Because of the placement of Betterton Beach, the salinity levels vary. While both the spring and fall salinity levels on this map show Betterton Beach at having 0-10 salt ppt, which is considered "brackish water", it is much closer to 0 in the spring and 10 in the fall, with the levels varying with variables such as rainfall in between. What wildlife can be found in the different areas of the Bay are determined by these salinity levels. Species which prefer freshwater such as largemouth bass and catfish are commonly found in this part of the Upper Bay. Some species of fish, such as striped bass and croaker, have tolerance for a wide range of salinities and can be found throughout the Chesapeake. Salinity also determines what type of plant life is found in an area. Coontail, sago pondweed and wild celery are common to these fresh tidal waters.

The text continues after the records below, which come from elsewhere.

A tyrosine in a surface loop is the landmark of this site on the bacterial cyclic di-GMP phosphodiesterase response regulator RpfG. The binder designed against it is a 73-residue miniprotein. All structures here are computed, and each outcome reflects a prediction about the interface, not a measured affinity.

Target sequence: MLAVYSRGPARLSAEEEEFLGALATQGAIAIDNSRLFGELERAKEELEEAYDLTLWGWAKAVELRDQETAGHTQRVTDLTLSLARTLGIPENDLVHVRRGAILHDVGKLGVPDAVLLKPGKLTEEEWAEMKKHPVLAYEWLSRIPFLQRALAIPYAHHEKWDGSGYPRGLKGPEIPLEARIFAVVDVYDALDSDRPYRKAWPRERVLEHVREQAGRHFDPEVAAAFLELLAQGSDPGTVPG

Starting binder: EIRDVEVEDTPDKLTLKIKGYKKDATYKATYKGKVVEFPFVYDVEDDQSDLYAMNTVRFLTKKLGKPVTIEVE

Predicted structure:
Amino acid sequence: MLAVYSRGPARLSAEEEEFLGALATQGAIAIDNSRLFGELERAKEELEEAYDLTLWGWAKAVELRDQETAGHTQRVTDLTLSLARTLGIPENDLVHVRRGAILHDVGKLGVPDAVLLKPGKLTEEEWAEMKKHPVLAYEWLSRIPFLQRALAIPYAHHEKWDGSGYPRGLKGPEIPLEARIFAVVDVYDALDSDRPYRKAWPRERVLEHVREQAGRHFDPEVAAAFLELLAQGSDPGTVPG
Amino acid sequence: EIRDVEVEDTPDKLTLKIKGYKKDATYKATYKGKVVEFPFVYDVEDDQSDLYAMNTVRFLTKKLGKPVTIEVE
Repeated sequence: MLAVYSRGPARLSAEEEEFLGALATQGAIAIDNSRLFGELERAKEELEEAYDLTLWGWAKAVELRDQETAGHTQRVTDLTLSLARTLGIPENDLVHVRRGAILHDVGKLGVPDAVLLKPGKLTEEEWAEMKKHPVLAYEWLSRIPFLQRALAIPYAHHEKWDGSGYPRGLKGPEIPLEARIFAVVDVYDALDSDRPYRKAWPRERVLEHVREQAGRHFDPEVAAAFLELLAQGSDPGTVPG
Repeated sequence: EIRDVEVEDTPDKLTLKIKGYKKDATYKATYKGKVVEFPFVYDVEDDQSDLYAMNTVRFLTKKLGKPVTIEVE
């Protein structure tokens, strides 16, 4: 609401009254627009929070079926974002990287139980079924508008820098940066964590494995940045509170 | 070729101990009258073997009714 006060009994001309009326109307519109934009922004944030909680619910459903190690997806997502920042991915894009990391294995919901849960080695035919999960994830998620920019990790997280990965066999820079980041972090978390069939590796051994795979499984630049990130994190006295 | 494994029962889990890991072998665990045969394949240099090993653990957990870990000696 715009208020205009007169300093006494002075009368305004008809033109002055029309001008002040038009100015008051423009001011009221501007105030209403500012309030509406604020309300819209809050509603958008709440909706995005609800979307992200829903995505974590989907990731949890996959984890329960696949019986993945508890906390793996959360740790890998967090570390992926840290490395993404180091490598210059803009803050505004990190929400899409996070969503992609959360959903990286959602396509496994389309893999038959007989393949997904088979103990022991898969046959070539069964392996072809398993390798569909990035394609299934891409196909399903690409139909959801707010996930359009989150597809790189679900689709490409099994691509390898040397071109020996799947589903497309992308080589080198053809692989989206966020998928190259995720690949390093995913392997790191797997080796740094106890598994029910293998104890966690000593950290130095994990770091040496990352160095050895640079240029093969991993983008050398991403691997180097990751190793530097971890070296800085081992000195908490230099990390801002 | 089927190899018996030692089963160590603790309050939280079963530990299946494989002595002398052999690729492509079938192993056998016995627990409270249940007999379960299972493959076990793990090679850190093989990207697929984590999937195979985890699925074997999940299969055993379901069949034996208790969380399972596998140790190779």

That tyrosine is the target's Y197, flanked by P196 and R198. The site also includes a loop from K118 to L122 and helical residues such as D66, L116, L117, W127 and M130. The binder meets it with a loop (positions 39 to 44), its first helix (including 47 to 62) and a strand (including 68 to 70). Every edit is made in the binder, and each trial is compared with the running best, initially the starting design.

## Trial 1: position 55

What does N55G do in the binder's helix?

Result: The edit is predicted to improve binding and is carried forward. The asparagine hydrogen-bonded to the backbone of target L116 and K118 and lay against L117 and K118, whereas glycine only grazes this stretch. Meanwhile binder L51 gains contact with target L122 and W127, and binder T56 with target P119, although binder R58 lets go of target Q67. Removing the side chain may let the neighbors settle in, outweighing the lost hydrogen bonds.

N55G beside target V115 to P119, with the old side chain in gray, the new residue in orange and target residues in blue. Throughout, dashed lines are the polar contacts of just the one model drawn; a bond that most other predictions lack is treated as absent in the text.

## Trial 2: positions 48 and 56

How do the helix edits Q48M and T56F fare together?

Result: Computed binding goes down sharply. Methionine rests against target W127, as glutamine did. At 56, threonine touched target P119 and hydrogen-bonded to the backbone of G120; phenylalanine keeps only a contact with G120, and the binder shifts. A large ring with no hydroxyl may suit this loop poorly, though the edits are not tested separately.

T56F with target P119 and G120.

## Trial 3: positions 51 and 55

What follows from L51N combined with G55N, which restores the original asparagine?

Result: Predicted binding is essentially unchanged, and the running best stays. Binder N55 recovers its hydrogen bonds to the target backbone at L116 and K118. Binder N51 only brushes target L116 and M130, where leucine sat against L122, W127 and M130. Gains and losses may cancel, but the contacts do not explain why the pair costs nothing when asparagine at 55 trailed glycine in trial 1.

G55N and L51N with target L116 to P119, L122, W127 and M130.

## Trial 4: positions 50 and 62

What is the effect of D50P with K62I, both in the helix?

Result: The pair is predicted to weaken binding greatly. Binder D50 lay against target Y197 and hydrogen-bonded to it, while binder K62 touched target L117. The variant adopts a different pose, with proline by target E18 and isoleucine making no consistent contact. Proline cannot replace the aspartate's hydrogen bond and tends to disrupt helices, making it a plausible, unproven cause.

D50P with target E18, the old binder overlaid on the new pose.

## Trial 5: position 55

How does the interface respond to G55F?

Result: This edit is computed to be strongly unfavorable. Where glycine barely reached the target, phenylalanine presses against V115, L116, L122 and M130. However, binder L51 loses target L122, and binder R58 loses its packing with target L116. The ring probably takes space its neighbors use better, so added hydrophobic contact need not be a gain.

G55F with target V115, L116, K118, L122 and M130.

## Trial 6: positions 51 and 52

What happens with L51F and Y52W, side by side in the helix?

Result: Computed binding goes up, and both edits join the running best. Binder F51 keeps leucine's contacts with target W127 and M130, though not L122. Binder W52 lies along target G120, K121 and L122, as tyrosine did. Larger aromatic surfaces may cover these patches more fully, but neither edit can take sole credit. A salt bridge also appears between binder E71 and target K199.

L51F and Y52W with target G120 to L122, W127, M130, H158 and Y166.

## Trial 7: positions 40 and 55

The beach itself is a rocky beach with lots of seaweeds, clam shells and driftwood.
By the way, I have been told (by the Chesapeake Bay Foundation) that the Chesapeake Bay is more accurately called a "drowned estuary" than a bay. A drowned estuary is a partly enclosed coastal body of water with one or more rivers or streams flowing into it, and with a free connection to the open sea that has become submerged under the sea by geological processes.

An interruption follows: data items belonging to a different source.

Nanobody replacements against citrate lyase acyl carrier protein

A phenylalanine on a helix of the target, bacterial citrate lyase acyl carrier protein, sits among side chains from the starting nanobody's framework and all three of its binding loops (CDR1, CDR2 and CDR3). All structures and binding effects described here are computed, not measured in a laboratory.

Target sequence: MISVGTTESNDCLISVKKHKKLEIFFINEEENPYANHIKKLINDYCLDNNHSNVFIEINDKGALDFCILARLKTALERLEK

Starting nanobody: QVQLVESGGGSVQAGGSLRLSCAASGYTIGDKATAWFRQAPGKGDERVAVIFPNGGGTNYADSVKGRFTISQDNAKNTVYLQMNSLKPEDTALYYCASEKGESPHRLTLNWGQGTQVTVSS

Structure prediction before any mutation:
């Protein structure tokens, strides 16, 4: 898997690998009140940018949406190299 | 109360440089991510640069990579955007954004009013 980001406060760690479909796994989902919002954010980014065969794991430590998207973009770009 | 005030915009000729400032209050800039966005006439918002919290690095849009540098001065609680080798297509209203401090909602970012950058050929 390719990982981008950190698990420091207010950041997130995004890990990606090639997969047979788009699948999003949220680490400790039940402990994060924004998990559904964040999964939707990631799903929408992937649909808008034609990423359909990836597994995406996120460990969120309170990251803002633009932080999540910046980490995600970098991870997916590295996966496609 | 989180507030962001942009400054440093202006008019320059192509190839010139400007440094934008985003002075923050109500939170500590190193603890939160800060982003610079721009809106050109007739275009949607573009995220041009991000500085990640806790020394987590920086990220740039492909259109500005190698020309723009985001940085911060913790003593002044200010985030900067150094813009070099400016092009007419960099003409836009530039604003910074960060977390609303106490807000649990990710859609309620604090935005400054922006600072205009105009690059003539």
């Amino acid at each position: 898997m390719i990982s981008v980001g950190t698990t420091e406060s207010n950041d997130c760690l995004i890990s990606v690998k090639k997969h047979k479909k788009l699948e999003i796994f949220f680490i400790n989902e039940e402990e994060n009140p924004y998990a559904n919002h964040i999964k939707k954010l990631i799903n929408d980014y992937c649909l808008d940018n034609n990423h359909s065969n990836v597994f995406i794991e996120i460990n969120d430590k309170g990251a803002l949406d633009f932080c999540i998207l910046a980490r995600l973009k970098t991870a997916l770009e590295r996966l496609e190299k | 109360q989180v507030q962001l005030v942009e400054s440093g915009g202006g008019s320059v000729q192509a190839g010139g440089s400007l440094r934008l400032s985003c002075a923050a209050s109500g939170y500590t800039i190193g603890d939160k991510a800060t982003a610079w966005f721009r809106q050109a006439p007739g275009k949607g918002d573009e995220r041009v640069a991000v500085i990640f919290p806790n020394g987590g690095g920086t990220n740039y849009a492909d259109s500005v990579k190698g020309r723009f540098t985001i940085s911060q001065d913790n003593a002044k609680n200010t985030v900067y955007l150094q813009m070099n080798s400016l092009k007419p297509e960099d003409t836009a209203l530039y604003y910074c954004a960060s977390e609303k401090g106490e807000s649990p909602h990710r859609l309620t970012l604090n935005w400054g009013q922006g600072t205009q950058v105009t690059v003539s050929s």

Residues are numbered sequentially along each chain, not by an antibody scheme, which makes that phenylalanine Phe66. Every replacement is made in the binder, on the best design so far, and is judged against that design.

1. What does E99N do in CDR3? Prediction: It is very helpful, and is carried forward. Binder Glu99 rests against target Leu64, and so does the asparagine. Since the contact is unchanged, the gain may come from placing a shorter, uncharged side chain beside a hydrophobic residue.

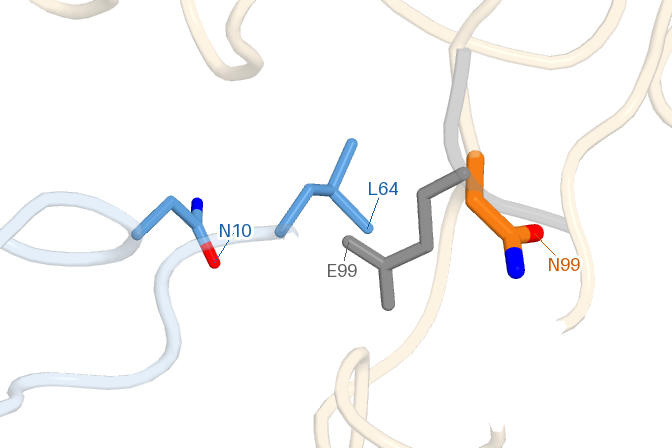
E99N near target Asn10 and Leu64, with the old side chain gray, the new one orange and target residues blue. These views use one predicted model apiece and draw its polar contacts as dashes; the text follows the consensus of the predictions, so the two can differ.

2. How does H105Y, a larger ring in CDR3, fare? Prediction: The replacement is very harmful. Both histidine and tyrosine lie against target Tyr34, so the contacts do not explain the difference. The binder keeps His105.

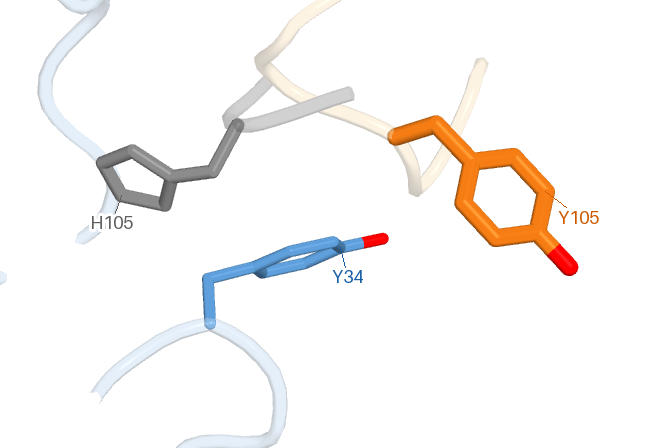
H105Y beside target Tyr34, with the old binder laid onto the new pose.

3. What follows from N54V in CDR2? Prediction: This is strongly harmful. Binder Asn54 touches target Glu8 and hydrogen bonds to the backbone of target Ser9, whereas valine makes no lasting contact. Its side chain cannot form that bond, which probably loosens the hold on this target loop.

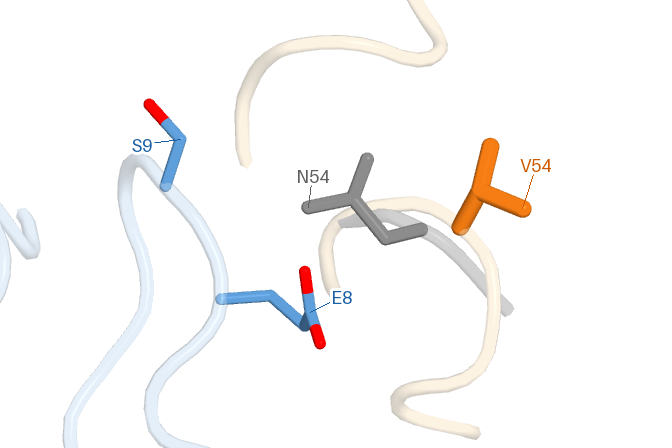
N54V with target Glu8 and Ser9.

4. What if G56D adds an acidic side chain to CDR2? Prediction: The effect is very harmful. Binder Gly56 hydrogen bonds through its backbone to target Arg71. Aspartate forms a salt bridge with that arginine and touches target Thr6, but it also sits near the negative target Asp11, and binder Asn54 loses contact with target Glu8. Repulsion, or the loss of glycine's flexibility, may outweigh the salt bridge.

Moving further down the coast first map to the next recess, you will come to Still Pond Creek. The name is a corruption of "Steele's Pone," named for an early settler who took up land in the area. ("Pone" is an Elizabethan word which simply means 'favorite.') This creek or inlet is part of the many marshes found along the coastline of the Chesapeake Bay which connect deep water and land and are known as wetlands. Juvenile rockfish, perch, and sea trout are just a few of the fish species which take advantage of the shelter provided by plant cover found in wetland areas. Blue crabs spend much of their young life in the protective confines of the marsh; adult crabs often hide in wetlands after molting while their new shell is still soft. Wetlands also provide food and resting areas for migratory waterfowl such as Canadian geese.  Swans, and many species of ducks can typically be found feeding in these areas, consuming rooted plants which are abundant in these shallow water environments. Although we did not see any this time.
This is one of the places we regularly go for nature walks and is where we did our cattail nature study. Katie helped us collect some again this time..

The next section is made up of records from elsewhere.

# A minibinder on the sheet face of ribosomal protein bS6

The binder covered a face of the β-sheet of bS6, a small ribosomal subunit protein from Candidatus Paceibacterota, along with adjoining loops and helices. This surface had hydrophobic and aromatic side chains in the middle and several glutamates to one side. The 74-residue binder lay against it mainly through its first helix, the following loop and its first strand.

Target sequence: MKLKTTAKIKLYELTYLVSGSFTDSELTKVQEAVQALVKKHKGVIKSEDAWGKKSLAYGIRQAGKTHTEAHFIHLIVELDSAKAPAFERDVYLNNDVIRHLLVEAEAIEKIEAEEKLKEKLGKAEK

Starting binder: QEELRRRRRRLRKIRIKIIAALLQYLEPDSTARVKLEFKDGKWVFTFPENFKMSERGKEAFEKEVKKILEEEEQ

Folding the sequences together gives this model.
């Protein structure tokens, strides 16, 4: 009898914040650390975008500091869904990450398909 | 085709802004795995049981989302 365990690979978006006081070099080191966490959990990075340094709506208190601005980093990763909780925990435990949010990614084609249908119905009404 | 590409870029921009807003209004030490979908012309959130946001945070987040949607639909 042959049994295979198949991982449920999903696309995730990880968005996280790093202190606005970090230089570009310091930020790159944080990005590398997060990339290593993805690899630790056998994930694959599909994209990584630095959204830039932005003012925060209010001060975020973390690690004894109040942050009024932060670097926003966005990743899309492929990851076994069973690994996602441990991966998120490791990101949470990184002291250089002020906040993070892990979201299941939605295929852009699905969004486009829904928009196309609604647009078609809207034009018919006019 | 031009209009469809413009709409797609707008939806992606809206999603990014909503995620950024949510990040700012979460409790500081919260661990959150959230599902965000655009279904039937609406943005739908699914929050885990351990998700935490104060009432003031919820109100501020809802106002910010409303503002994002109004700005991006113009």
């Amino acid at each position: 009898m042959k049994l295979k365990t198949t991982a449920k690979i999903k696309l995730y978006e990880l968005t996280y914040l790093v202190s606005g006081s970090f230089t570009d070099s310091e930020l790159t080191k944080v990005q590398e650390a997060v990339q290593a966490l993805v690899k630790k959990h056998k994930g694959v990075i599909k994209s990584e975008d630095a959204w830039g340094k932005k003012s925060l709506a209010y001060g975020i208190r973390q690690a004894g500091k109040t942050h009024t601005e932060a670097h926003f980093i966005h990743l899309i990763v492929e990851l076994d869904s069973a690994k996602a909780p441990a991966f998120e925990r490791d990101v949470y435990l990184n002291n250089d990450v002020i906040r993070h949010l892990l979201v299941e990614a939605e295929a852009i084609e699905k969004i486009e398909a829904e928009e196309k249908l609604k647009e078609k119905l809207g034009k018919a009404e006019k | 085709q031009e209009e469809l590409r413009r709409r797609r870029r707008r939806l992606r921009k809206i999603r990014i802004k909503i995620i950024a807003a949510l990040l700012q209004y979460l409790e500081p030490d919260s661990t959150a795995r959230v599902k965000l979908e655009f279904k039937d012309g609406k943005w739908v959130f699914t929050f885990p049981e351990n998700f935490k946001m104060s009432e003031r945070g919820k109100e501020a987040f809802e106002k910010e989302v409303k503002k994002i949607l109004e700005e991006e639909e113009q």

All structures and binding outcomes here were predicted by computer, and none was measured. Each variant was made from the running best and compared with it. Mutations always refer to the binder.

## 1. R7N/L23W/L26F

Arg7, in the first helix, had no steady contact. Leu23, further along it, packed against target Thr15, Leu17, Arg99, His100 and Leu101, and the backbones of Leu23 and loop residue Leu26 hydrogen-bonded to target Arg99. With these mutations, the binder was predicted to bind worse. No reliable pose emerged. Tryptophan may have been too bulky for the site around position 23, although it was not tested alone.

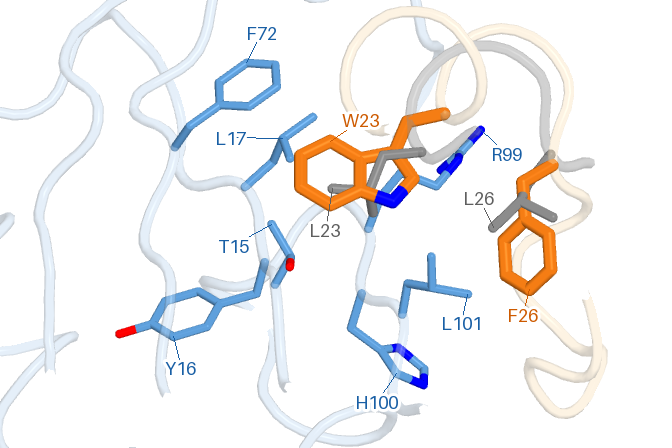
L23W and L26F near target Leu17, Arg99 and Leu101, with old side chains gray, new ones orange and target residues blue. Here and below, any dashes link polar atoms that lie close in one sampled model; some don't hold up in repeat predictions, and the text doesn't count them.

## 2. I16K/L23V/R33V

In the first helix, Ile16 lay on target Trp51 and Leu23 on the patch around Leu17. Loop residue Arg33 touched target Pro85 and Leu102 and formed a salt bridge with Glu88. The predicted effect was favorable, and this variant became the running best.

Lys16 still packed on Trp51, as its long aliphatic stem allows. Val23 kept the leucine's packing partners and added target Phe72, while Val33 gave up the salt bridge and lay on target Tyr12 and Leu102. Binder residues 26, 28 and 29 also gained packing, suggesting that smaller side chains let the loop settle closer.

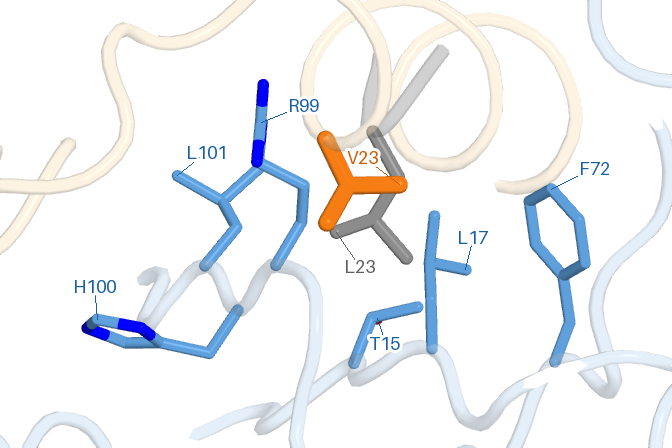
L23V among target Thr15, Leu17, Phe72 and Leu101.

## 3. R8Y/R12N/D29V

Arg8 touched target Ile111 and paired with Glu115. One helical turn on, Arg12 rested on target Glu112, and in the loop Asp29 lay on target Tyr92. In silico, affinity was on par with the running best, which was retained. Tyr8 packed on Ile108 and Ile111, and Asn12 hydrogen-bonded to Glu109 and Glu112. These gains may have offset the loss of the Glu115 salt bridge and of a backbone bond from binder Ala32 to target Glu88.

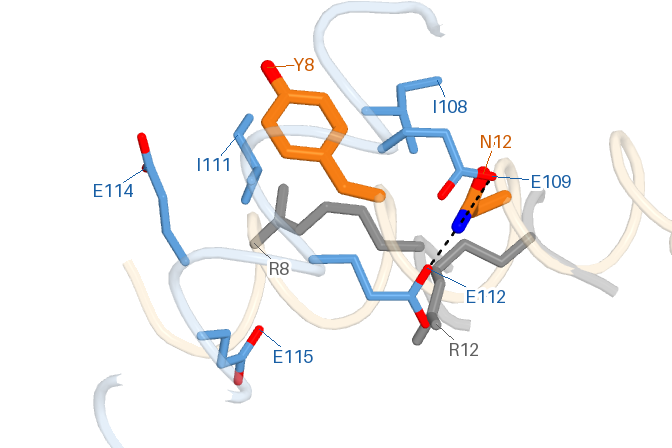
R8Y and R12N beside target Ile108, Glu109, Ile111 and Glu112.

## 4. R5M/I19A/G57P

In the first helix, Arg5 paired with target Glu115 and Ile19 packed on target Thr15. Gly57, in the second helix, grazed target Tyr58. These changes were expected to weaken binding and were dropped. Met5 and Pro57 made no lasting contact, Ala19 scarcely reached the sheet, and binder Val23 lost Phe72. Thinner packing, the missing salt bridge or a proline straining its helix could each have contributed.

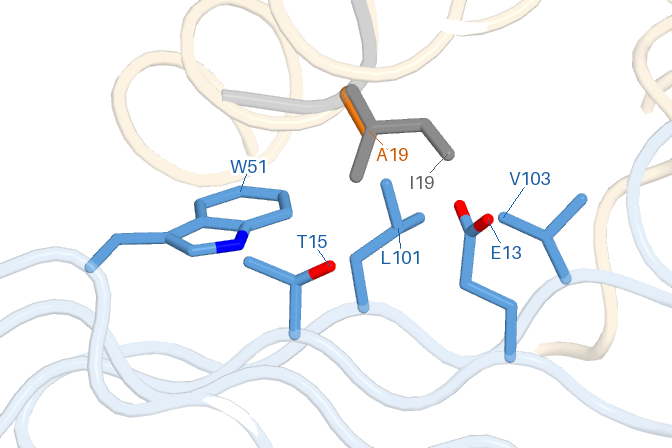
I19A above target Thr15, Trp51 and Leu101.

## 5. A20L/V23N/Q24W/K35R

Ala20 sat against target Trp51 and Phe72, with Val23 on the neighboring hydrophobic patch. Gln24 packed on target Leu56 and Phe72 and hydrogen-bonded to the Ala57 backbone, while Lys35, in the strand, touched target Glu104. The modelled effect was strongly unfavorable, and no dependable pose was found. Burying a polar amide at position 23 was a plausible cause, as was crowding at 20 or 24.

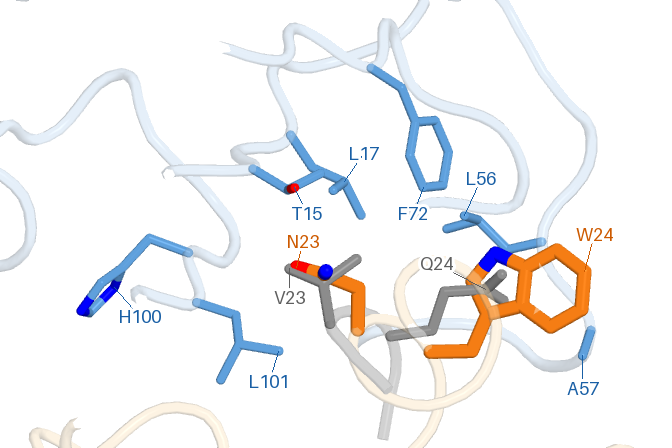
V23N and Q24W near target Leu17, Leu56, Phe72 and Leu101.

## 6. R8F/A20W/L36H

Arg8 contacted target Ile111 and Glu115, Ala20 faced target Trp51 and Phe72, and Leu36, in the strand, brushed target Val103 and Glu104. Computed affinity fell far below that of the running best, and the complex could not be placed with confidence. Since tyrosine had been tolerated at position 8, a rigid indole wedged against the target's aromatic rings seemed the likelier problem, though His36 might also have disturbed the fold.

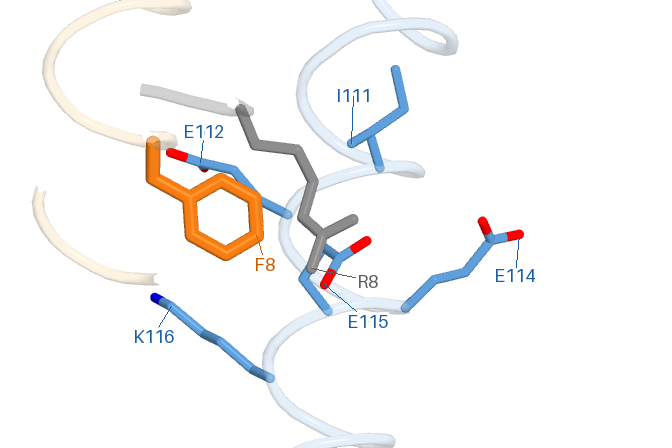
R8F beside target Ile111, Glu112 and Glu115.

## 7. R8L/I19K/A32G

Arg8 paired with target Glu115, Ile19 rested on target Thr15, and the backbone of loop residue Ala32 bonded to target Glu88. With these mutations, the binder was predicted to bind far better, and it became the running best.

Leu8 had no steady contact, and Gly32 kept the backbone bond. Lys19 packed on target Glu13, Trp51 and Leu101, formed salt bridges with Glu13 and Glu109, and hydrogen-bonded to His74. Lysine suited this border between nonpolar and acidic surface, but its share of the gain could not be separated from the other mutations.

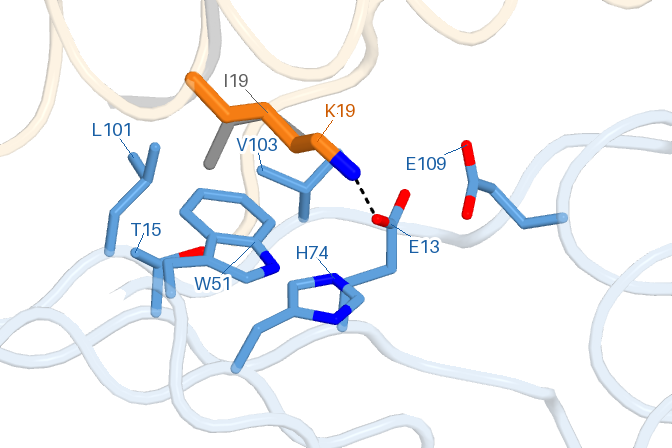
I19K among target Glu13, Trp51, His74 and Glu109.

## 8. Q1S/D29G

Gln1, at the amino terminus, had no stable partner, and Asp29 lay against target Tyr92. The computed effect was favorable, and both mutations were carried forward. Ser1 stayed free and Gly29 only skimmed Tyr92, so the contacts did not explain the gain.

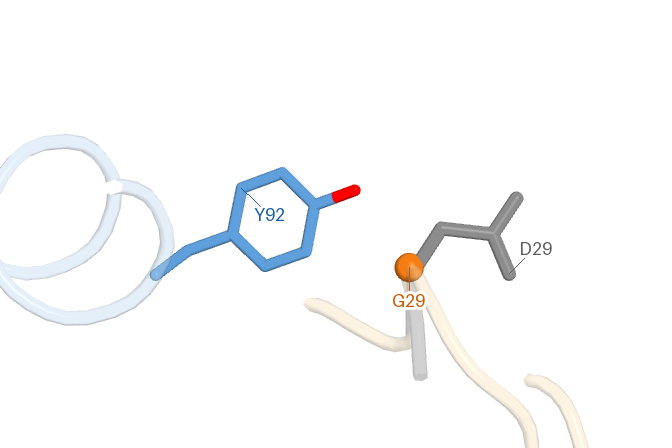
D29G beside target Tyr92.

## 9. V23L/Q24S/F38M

"As this is primarily a geography lesson, it should be given in the field if possible; otherwise the pupils must explore for themselves to discover the facts...The cattail usually occur in marshy zones along lakes or streams and such a zone is always defined by dry land on one side and water on the other." -Handbook of Nature Study, p. 502

We saw a Marsh Mallow, which is related to the plant whose pith was pounded and boiled with sweeteners to make the candy that bears its name.
Osage Orange trees over hang the banks of the creek.
At the far left, you can see a bit of some Arrow weed, so named because the leaves are the shape of arrowheads.

Dragonflies dart here and there.
Student Nature Study Page

Student Nature Study page

But we had yet to see frogs, or a pond, for that matter, so we were off to our friend, Pat's backyard pond...
where we saw goldfish and water lillies...
lotus and
and frogs!
A perfectly balanced eco-system.
We also found deer tracks nearby.
We sat down to sketch what caught our interest.
Student's sketch

Our pond study pictures made with chalk pastels a few days later.
Through our two-day nature study journey, we re-visited some old friends and became more acquainted with a few more. We compared and contrasted these water habitats and learned what the inhabitants of each habitat got and gave to their eco-system.